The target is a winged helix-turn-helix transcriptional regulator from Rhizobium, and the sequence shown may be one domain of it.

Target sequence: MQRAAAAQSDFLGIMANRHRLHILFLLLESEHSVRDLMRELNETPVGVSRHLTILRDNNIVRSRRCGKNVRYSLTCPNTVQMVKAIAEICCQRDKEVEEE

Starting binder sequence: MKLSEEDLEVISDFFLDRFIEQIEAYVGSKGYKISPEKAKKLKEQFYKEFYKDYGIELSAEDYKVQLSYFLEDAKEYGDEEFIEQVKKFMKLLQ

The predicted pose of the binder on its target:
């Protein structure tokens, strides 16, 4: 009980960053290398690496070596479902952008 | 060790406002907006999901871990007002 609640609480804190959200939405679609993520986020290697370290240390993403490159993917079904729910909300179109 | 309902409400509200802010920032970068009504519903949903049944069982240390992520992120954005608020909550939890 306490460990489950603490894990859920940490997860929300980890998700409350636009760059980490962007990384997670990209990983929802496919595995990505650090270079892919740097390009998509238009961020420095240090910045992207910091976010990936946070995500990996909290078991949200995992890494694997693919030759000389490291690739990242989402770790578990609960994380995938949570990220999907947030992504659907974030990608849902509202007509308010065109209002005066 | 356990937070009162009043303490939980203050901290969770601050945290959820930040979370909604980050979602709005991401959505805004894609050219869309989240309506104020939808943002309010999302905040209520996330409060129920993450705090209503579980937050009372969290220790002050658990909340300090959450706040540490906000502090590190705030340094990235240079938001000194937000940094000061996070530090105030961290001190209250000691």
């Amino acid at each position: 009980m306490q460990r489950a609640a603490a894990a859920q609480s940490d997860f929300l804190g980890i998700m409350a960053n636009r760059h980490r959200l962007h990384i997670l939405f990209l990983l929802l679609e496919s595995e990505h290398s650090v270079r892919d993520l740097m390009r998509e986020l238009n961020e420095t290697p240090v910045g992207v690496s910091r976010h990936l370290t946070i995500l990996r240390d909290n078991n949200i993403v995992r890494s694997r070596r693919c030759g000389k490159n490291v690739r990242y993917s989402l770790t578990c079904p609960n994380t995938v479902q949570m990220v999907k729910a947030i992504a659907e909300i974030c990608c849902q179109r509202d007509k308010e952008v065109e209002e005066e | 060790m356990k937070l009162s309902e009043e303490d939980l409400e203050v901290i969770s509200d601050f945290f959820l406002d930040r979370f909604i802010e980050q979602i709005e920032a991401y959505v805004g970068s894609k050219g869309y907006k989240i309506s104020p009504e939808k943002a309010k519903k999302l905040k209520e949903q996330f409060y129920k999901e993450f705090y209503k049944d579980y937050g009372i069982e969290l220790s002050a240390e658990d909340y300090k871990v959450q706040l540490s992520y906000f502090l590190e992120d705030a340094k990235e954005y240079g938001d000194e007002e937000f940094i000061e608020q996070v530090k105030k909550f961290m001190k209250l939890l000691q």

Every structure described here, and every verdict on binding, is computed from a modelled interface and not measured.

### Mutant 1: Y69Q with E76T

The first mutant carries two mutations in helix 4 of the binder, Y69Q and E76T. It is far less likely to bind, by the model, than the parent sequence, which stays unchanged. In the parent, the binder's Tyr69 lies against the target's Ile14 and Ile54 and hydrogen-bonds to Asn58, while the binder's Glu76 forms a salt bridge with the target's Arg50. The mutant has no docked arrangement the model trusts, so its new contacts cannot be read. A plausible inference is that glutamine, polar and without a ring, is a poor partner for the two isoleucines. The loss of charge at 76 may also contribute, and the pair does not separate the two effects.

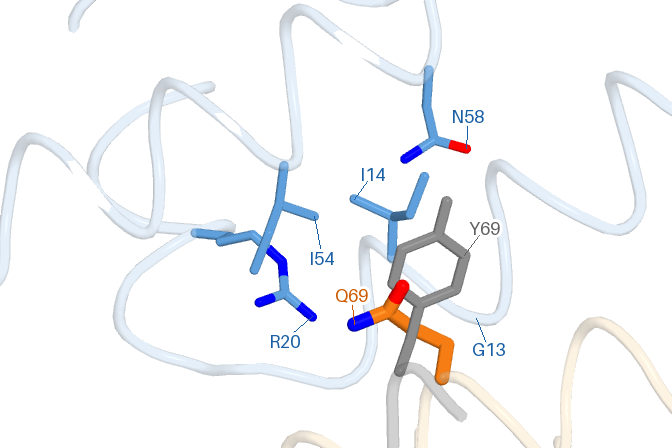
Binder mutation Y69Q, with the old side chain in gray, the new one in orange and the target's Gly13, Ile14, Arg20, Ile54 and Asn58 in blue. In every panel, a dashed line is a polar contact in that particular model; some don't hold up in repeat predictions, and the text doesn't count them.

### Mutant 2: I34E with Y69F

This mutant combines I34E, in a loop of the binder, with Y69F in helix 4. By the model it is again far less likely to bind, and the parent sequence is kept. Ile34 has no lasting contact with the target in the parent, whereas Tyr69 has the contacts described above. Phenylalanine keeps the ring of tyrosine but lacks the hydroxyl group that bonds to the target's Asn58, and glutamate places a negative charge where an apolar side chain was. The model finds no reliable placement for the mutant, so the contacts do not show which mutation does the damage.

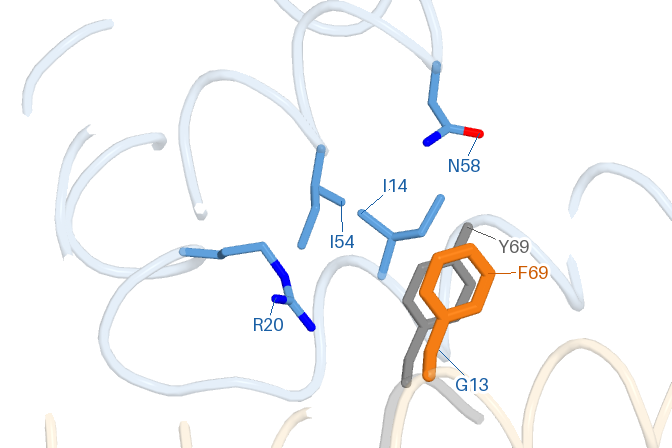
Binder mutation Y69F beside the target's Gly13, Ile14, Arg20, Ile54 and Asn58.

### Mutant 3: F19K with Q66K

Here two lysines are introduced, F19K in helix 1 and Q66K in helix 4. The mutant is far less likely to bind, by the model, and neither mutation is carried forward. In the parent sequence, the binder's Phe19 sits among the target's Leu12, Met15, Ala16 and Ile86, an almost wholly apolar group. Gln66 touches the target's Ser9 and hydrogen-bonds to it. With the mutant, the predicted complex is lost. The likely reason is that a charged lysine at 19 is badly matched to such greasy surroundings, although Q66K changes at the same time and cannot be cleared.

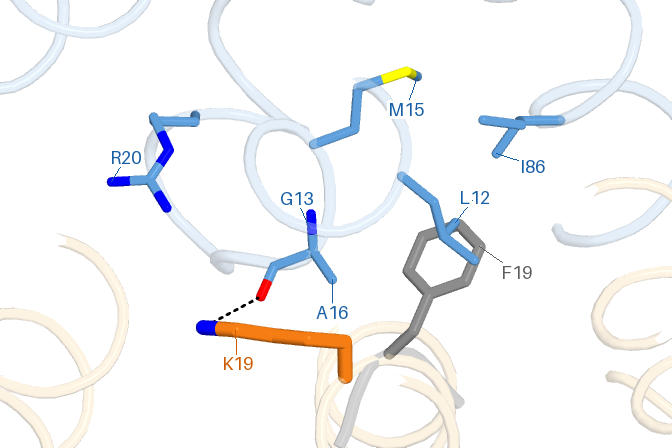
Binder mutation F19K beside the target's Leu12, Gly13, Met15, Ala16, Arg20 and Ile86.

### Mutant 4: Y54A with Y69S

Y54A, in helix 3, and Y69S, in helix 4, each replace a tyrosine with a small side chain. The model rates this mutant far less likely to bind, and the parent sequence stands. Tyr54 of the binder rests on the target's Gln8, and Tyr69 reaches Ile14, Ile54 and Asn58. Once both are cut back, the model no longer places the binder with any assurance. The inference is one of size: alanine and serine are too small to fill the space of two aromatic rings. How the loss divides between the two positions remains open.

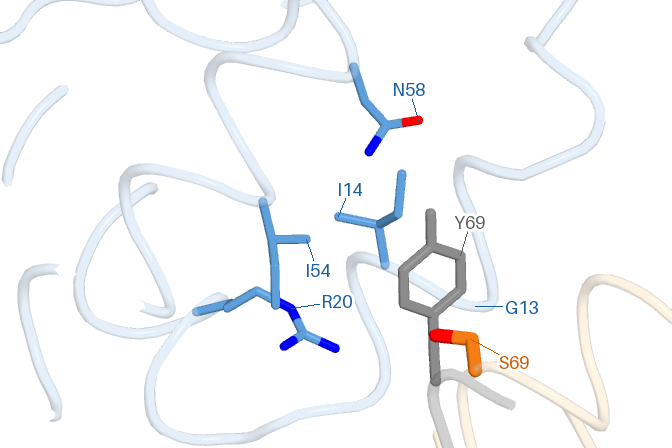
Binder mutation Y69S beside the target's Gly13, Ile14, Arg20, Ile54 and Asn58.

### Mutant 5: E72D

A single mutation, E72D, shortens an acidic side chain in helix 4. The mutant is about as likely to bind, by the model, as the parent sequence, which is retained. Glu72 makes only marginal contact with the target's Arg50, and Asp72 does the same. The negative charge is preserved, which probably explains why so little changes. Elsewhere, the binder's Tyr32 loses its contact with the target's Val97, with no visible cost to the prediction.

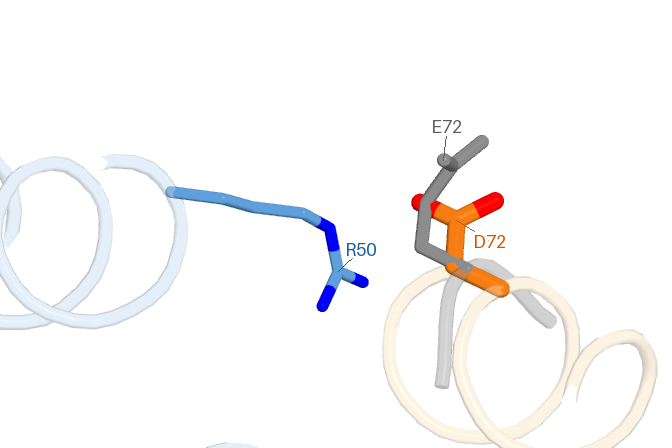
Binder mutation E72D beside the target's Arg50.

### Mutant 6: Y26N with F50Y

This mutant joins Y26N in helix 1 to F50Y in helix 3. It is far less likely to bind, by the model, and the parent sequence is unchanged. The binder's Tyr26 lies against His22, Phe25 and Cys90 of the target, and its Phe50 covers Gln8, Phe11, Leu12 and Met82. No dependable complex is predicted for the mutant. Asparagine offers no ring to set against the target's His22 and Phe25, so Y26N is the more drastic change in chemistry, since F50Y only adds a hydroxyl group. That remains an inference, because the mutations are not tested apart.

## What to do
The response should consist only of the lines from the one containing "Binder mutation E72D" to the end of the material above, both included.

## Solved problem
Binder mutation E72D beside the target's Arg50.

### Mutant 6: Y26N with F50Y

This mutant joins Y26N in helix 1 to F50Y in helix 3. It is far less likely to bind, by the model, and the parent sequence is unchanged. The binder's Tyr26 lies against His22, Phe25 and Cys90 of the target, and its Phe50 covers Gln8, Phe11, Leu12 and Met82. No dependable complex is predicted for the mutant. Asparagine offers no ring to set against the target's His22 and Phe25, so Y26N is the more drastic change in chemistry, since F50Y only adds a hydroxyl group. That remains an inference, because the mutations are not tested apart.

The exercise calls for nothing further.